Example: Mary has 27 days as her shortest cycle and 36 as her longest cycle. She has had her menstruation on 09/08/2019. What will be her fertile period?
First fertile period: 27 – 18 = 9 (August 9 + 9 =August 17)
Last fertile period: 36 – 11 = 25 (August 9 + 25 =September 3)
The fertile period of Mary will be from 17 August to 3 September 2019
2. Pregnancy test
The pregnancy test works by checking your urine for a hormone called human chorionic gonadotropin (HCG). Your body only makes this hormone if you are pregnant. HCG is released when a fertilized egg attaches to the lining of your uterus when pregnancy begins. If your pregnancy test is positive, it means that you are pregnant. If the pregnancy test is negative, it means that you are not pregnant. Pregnancy tests are most accurate when you take them after you have missed your period.
End unit assessment 12
1. Which of the following do sperm NOT travel through?
a. Ureter, b. Urethra, c. Vas deferens, d. Epididymis
2. The placenta in humans is derived from the:
a. Embryo only, b. Uterus only, c. Endometrium and embryo
d. None of the above
3. The graph below shows the level of reproductive hormones in the blood of an un-named mammal during its reproductive cycle.
a. Name the hormones labelled (a) to (d)
b. Give the likely day of the cycle on which ovulation takes place and give reasons for your answer.

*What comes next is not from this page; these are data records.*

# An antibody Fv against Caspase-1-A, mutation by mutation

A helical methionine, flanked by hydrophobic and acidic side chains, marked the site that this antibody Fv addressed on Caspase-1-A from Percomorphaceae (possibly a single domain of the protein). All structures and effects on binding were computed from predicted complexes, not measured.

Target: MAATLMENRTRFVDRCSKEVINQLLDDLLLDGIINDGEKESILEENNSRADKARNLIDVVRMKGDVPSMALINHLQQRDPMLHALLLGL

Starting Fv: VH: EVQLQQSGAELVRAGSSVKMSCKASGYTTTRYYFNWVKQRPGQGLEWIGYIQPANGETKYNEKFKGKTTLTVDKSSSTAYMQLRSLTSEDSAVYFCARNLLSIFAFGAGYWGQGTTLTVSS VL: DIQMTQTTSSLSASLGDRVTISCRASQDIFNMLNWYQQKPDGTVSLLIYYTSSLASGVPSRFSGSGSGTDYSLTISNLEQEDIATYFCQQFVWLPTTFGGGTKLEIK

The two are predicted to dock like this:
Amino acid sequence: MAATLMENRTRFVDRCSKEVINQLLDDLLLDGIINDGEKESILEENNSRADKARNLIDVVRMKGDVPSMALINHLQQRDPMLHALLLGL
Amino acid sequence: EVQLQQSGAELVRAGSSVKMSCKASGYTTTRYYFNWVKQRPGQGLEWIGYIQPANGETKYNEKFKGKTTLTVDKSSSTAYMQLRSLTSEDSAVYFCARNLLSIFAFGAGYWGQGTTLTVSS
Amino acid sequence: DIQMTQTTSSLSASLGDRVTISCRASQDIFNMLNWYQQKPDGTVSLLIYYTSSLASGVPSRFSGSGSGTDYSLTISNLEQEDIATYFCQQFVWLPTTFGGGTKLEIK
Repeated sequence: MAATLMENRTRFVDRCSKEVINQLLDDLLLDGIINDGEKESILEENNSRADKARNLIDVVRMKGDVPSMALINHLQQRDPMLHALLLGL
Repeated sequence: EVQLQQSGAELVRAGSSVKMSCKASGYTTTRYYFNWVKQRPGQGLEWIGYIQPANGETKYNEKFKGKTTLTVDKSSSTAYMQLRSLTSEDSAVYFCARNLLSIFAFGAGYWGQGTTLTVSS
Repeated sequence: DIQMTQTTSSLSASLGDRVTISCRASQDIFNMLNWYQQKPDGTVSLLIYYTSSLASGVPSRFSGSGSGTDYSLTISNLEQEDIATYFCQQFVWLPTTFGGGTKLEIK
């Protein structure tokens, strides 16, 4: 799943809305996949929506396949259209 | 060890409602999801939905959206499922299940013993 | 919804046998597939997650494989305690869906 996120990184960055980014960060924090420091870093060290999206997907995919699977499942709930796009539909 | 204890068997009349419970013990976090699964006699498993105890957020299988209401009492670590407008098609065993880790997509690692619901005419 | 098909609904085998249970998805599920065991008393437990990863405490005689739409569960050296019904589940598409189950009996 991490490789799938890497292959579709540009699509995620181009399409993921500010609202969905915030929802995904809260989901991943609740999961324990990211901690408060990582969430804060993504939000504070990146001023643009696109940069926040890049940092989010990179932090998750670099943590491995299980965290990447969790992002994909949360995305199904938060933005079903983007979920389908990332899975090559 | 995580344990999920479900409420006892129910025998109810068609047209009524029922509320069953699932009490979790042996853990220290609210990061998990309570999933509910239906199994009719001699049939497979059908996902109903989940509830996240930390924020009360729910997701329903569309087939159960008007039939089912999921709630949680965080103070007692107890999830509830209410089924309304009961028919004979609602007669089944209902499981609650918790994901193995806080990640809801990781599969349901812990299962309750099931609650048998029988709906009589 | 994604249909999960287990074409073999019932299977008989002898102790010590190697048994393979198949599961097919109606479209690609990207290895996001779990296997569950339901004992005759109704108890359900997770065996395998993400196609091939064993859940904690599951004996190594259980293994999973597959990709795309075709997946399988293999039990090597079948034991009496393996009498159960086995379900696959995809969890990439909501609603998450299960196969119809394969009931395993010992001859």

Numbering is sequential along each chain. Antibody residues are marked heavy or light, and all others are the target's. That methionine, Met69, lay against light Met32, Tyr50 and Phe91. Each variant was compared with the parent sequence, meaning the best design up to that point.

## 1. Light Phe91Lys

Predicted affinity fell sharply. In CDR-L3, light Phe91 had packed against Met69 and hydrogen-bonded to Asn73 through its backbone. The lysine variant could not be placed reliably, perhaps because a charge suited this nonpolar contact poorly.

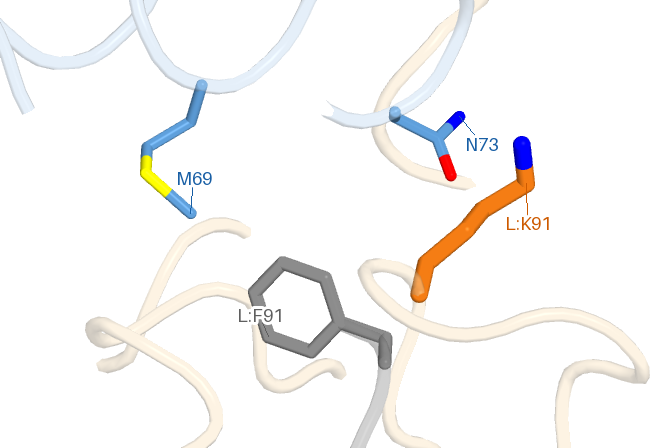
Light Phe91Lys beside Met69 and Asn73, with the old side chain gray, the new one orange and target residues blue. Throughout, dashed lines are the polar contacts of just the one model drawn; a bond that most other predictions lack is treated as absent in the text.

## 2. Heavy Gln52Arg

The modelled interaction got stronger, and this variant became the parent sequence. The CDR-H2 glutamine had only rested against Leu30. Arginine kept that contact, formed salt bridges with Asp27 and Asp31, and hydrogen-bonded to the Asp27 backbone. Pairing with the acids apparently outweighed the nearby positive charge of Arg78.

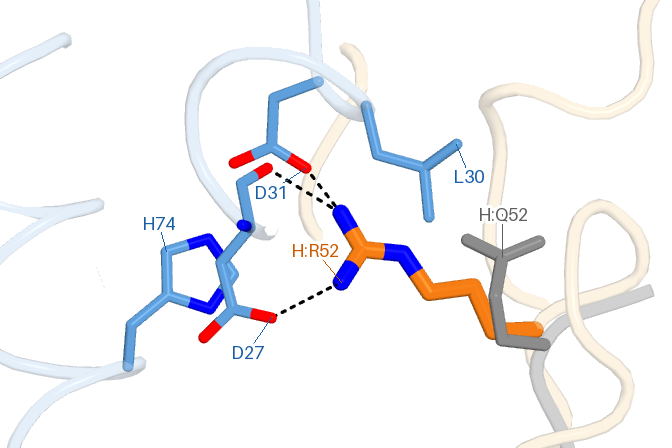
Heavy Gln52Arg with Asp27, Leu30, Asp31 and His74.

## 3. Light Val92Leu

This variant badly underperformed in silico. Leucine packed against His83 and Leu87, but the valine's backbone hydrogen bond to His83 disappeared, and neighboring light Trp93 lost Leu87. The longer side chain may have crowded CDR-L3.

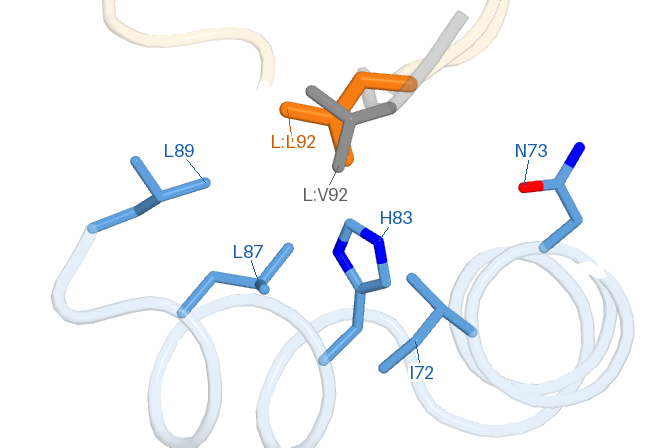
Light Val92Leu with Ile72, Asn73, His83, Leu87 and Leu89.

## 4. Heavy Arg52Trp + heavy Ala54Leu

4. Answer the following questions:
a. Define the term fertilization
b. The diagram below shows the structure of a human sperm.
i. Explain the part played by the organelle labelled A in the process leading to fertilization.
ii. The acrosome contains an enzyme that breaks down proteins. ii)The acrosome contains an enzyme that breaks down proteins. Describe the function of this enzyme in the process leading to fertilization.
5. In humans, widening of the female hips is one example of physical changes that distinguish the sexes but are not essential for reproduction.
To what term does the definition in italics refer?
a. What term is used for the time in a young person’s life when such changes take place?
b. Name the hormone that maintains such changes throughout the life of a male.
c. Describe the role of estrogen and progesterone in the control of the events of the menstrual cycle.
d. Answer the following questions in relation to the development of a human zygote.
i. By which type of cell division does the zygote divide?
ii. The placenta forms from tissues of the mother and the fetus. Give two roles of the placenta.
iii.Give one change experienced by the mother that indicates to her that the birth process is starting.